Give me the number that makes a CFO sit up.
A billion and a half dollars a year in value, Kate, plus another quarter-billion in fraud savings. Generating an investment-banking pitch deck dropped from hours to around thirty seconds. Staff report saving three to six hours a week. And McKinsey thinks agentic AI could add two to three hundred billion a year across global banking. This isn't a pilot. It's infrastructure.
And this is aimed at exactly the kind of work people thought was safe. The thinking jobs.
That's the part worth sitting with, Kate. This is automation pointed at judgment-shaped work — credit memos, comparing filings, summarizing earnings calls. The bread and butter of analysts and associates, the people who used to spend three years learning the trade by grinding through it. JPMorgan's leadership is openly discussing shifting the ratio of junior to senior bankers. The near-term outcome probably isn't mass layoffs — it's fewer entry rungs, and more humans supervising machine output.
Which is a quieter kind of disruption, but maybe a deeper one.
Much deeper, Kate. You don't notice a hiring freeze the way you notice a layoff. But the bottom of the career ladder is where the next generation of senior people comes from. Saw the same dynamic before; the bill comes due years later.
One more, Marcus, and it's a talent story we flagged Saturday — but there's a new detail. John Jumper, the Nobel laureate, leaving DeepMind for Anthropic.
Right, we covered the headline, Kate — co-creator of AlphaFold, shared the 2024 Chemistry Nobel with Demis Hassabis, two hundred million protein structures predicted. What's new is the why. Bloomberg now reports that before he left, Alphabet had reassigned Jumper to coding tools the company was struggling to commercialize. So you take one of the most decorated scientists in AI, the man who reshaped biology, and you move him onto a product line that isn't working.
So this wasn't just a better offer. It was a push.
It reads like both, Kate. And it lands days after transformer co-inventor Noam Shazeer left DeepMind for OpenAI — a man Google paid around two-point-seven billion dollars to rehire in 2024. Google still has the deepest bench in the field, but its research crown jewel keeps losing its brightest stars to the two labs nipping at its heels. And Anthropic landing a Nobel laureate famous for science-AI is a flag planted in the ground: they intend to push past chatbots into actual discovery.

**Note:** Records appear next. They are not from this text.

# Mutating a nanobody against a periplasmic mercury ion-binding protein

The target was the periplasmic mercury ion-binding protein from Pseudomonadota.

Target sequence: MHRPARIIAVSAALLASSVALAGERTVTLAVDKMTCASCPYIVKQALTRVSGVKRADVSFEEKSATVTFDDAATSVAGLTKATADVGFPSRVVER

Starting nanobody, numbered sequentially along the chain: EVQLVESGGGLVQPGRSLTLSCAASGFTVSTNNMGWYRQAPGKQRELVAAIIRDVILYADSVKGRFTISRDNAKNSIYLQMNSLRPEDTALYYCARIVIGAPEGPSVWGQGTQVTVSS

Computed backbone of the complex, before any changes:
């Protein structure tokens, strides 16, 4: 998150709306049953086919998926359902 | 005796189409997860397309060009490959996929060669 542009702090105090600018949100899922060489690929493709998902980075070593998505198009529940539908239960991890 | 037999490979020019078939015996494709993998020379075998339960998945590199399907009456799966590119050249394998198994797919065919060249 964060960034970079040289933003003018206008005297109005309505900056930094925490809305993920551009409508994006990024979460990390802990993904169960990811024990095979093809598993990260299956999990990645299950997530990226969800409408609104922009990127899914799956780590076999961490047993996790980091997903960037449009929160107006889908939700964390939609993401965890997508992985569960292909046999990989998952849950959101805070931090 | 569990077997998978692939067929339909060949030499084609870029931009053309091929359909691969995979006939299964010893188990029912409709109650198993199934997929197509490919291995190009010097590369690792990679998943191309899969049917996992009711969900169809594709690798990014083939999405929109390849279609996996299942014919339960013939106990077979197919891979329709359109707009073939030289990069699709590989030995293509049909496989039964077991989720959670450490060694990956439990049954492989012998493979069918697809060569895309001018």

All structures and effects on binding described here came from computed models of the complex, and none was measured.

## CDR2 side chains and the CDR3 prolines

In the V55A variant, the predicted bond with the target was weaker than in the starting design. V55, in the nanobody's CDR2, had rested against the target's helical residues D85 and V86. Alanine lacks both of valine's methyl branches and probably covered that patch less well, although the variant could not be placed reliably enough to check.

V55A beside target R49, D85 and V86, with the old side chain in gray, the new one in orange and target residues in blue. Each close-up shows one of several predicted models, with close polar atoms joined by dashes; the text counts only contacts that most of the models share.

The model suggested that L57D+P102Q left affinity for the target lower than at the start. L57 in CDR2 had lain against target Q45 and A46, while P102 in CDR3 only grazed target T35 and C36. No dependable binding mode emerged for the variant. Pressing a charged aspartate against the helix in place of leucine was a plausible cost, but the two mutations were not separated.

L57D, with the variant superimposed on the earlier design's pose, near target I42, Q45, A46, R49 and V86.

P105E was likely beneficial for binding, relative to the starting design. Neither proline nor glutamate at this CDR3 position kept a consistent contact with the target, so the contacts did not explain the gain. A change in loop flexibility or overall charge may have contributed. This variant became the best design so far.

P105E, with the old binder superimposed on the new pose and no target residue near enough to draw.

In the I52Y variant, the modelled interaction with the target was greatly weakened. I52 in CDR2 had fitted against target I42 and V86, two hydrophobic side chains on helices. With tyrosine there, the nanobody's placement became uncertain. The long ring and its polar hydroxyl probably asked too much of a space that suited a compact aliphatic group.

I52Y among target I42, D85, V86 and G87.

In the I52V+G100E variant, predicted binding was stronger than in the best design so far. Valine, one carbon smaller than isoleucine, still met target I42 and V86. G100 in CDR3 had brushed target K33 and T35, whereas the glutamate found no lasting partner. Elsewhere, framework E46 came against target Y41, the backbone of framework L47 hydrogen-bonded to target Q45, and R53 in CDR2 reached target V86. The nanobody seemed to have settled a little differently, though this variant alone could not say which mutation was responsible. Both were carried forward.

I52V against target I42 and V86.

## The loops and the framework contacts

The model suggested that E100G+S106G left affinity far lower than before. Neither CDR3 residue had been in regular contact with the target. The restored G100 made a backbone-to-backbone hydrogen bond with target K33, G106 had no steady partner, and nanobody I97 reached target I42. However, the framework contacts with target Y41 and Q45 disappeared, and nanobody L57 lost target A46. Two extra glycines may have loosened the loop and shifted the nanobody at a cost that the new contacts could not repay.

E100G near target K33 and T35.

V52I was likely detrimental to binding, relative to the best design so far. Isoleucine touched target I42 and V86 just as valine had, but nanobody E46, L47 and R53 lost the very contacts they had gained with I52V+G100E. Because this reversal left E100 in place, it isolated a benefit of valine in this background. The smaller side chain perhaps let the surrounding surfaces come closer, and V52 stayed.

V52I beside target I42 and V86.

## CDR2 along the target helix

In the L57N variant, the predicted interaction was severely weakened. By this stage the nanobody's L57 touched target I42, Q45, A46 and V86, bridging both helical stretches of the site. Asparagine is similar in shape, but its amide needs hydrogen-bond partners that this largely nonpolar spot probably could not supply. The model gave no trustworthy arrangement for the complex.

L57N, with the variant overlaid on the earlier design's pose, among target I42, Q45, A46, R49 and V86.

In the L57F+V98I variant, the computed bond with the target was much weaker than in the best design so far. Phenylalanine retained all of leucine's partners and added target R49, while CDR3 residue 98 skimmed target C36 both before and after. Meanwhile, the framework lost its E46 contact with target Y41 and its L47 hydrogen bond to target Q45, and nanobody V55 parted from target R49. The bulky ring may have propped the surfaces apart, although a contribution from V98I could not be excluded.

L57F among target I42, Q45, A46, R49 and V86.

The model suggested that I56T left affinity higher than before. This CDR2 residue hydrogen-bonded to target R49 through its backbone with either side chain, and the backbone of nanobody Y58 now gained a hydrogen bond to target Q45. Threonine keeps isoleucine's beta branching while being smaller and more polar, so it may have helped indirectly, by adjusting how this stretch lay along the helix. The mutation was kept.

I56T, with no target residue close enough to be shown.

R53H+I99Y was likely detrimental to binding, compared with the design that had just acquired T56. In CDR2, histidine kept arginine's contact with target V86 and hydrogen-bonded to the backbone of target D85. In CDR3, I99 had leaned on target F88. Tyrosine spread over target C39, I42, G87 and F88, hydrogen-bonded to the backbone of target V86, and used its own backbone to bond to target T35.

One to watch tomorrow, Marcus.
Anthropic's next flagship, Kate. Two well-followed leakers report movement — Andrew Curran says a new, more capable version of Mythos has emerged from training, and the slug "claude-sonnet-5" reportedly surfaced on a partner API. Treat it as unconfirmed; Anthropic hasn't said a word. But it's worth watching precisely because of the moment. A quiet, possibly internal-only successor, arriving the same fortnight the government forced the last two offline, would be almost impossible to read from the outside.
Agree or counter?
Agree it's the one to watch — though I'd keep one eye on the forty-two state attorneys general who just opened an investigation into OpenAI, with subpoenas already flying, right before an expected IPO. Either could break tomorrow.
That's your AI in 15 for today. See you tomorrow.